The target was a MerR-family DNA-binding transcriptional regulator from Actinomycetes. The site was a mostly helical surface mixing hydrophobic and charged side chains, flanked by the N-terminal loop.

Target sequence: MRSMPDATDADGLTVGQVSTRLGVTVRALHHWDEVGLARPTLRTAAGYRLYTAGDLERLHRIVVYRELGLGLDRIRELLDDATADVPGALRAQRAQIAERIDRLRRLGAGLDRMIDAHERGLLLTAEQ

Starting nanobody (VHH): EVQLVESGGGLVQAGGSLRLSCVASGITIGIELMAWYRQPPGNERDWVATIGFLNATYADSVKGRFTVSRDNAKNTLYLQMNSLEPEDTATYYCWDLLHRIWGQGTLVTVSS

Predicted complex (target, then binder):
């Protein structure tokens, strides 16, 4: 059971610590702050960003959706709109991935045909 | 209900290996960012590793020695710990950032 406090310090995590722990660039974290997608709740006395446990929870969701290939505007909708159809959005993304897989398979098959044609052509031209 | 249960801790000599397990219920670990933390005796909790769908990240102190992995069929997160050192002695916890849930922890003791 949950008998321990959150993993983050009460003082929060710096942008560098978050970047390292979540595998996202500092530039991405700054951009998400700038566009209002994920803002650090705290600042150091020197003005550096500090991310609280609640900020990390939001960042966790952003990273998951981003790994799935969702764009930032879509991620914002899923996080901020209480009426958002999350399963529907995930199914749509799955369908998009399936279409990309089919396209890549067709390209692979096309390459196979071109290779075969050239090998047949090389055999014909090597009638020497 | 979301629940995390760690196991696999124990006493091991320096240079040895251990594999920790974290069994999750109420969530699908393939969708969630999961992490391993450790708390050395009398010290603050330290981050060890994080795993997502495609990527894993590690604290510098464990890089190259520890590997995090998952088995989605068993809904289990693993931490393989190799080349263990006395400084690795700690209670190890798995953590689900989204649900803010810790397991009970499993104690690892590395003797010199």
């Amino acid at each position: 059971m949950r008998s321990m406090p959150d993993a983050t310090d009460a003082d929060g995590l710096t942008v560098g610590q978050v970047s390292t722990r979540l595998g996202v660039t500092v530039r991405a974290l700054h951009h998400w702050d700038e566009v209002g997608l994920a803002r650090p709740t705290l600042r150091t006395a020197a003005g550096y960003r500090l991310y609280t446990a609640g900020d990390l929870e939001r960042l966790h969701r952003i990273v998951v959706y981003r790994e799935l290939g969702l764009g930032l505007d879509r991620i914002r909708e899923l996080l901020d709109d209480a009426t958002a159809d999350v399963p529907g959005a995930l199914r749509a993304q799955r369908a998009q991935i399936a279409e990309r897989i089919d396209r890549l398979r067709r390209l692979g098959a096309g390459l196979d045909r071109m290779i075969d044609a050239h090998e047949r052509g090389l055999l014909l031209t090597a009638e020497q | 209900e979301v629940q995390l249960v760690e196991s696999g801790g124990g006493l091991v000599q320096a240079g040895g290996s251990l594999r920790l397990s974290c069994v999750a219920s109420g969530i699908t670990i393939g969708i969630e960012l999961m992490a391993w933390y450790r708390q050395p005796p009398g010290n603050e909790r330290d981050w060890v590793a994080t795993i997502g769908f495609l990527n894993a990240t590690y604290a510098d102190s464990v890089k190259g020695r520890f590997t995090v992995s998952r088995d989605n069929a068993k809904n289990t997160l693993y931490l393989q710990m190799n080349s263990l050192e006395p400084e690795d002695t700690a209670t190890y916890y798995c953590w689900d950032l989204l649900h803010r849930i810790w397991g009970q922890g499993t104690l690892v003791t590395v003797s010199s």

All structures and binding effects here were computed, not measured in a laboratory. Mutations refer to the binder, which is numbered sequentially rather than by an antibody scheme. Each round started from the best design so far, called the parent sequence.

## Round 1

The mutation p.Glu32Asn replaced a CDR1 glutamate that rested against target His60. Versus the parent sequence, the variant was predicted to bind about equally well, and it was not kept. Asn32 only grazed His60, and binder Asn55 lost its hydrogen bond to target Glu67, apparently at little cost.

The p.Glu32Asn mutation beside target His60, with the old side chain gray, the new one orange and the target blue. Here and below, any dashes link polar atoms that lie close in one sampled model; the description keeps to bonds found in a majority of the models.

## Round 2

---

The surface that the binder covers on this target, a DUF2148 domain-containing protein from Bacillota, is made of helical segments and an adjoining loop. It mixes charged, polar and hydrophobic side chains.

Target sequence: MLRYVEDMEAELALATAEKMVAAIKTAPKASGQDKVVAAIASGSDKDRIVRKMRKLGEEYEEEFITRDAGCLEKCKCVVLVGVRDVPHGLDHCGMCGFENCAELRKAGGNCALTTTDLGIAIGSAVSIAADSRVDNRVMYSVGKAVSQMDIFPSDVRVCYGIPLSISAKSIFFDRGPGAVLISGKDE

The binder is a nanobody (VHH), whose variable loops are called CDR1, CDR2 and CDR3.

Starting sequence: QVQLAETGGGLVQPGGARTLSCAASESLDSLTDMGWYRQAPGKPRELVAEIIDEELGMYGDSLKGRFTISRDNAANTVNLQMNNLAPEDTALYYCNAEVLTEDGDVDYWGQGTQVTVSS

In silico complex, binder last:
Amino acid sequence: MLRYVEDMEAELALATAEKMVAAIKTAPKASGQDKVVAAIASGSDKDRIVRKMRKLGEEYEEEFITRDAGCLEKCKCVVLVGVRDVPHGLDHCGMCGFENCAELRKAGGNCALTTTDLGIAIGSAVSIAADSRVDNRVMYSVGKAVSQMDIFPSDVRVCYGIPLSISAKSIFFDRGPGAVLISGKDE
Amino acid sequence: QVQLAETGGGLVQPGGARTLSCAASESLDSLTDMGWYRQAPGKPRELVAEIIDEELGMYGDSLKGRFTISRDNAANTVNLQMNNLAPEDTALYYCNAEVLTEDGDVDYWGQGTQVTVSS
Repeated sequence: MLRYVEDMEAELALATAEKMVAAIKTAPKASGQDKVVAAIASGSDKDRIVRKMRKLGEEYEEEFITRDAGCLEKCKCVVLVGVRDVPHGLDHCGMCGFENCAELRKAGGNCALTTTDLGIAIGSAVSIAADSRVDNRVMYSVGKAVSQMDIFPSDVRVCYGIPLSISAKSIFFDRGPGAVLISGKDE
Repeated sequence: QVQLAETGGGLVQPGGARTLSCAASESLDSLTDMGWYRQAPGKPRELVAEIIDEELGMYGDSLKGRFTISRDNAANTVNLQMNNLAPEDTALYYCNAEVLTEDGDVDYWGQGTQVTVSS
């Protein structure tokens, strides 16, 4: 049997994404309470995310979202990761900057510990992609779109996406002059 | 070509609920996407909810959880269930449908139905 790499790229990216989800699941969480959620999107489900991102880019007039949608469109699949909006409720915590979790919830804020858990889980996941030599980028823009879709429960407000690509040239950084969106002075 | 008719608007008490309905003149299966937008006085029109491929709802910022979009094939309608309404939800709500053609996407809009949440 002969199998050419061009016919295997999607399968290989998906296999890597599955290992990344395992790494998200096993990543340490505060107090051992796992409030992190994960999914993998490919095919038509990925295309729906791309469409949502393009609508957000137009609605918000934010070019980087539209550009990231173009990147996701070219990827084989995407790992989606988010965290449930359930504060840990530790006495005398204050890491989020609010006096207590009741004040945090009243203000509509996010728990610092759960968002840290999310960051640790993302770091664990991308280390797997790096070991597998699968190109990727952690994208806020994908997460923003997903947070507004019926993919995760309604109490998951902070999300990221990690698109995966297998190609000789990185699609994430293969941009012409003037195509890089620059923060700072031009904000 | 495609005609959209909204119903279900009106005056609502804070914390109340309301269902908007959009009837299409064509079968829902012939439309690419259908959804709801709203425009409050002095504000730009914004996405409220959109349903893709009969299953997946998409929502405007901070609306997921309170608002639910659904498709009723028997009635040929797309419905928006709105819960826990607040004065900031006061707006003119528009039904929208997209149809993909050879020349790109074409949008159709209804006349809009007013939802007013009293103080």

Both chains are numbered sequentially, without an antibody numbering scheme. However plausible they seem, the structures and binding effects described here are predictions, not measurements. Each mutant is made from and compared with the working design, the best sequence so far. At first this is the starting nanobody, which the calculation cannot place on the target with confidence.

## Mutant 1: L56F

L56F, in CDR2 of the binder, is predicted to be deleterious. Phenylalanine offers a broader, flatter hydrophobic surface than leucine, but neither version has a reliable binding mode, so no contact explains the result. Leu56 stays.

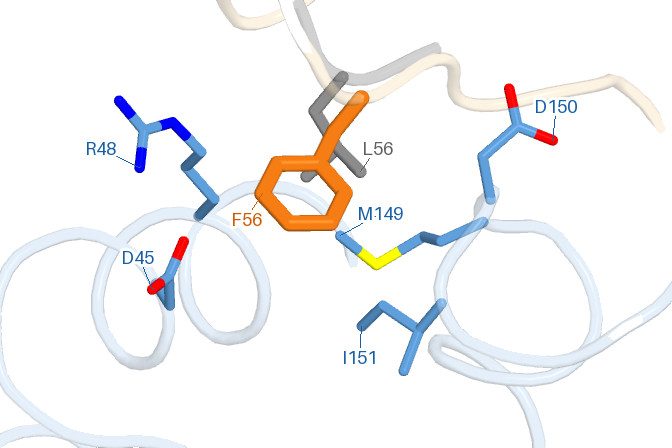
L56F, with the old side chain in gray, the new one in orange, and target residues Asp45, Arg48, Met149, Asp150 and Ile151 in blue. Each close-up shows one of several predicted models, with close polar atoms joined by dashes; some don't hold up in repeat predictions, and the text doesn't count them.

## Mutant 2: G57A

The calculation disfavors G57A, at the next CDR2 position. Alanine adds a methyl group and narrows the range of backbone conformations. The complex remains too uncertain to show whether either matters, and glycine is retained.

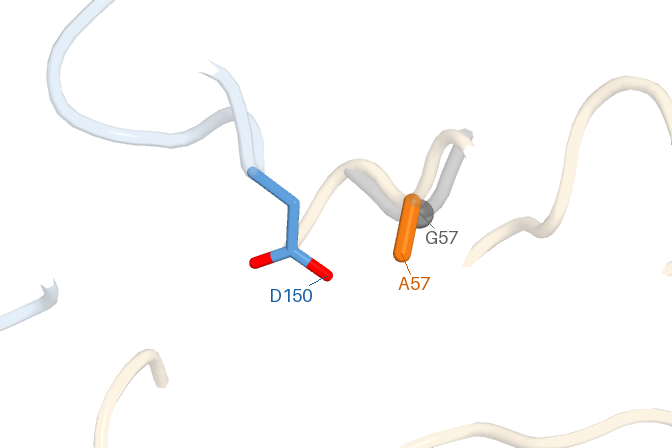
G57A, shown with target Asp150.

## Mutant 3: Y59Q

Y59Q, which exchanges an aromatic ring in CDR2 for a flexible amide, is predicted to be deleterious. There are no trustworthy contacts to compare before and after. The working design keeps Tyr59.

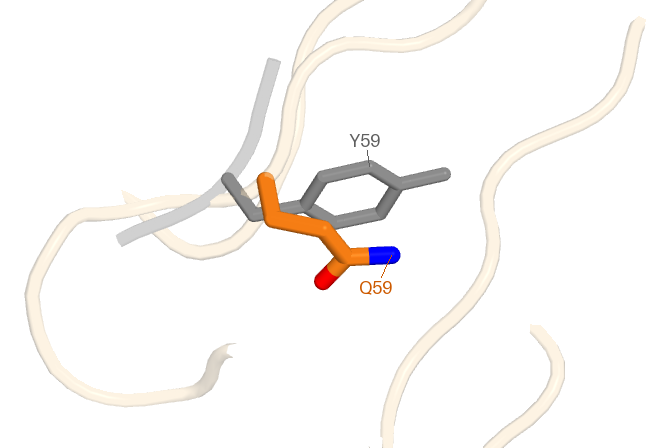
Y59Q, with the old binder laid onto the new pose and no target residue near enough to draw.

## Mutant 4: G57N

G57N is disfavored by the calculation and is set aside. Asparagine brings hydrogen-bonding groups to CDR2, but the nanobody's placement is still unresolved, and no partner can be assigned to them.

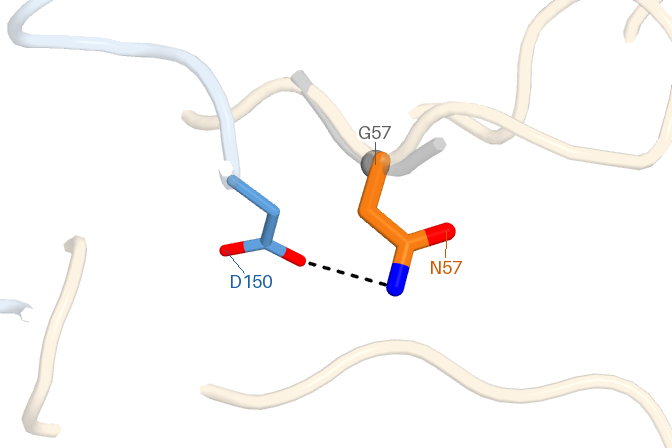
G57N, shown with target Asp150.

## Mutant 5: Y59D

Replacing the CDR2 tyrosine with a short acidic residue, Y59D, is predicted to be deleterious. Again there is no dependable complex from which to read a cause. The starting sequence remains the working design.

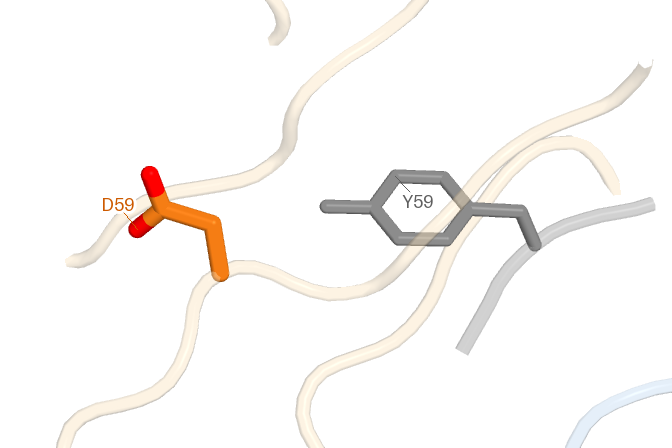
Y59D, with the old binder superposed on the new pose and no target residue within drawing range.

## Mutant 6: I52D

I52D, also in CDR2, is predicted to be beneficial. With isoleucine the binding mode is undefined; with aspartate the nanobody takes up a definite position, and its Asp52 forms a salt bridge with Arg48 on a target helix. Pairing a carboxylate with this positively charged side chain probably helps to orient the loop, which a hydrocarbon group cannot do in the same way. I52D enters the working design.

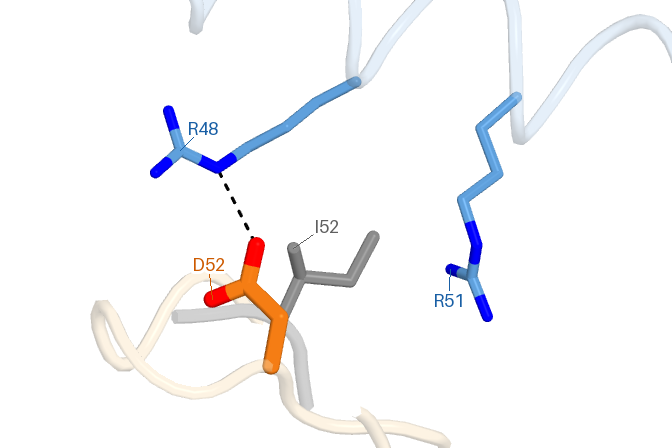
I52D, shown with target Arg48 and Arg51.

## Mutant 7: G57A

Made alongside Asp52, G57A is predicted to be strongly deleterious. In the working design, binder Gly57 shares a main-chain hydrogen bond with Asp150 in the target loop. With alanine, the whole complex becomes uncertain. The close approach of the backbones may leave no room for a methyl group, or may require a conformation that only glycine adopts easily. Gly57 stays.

Your task: Above are some records. Output exactly the lines from the one that contains "L56F, in CDR2" to the one that contains "## Mutant 3: Y59Q", keeping both, and omit the pictures.

Task output:
L56F, in CDR2 of the binder, is predicted to be deleterious. Phenylalanine offers a broader, flatter hydrophobic surface than leucine, but neither version has a reliable binding mode, so no contact explains the result. Leu56 stays.

L56F, with the old side chain in gray, the new one in orange, and target residues Asp45, Arg48, Met149, Asp150 and Ile151 in blue. Each close-up shows one of several predicted models, with close polar atoms joined by dashes; some don't hold up in repeat predictions, and the text doesn't count them.

## Mutant 2: G57A

The calculation disfavors G57A, at the next CDR2 position. Alanine adds a methyl group and narrows the range of backbone conformations. The complex remains too uncertain to show whether either matters, and glycine is retained.

G57A, shown with target Asp150.

## Mutant 3: Y59Q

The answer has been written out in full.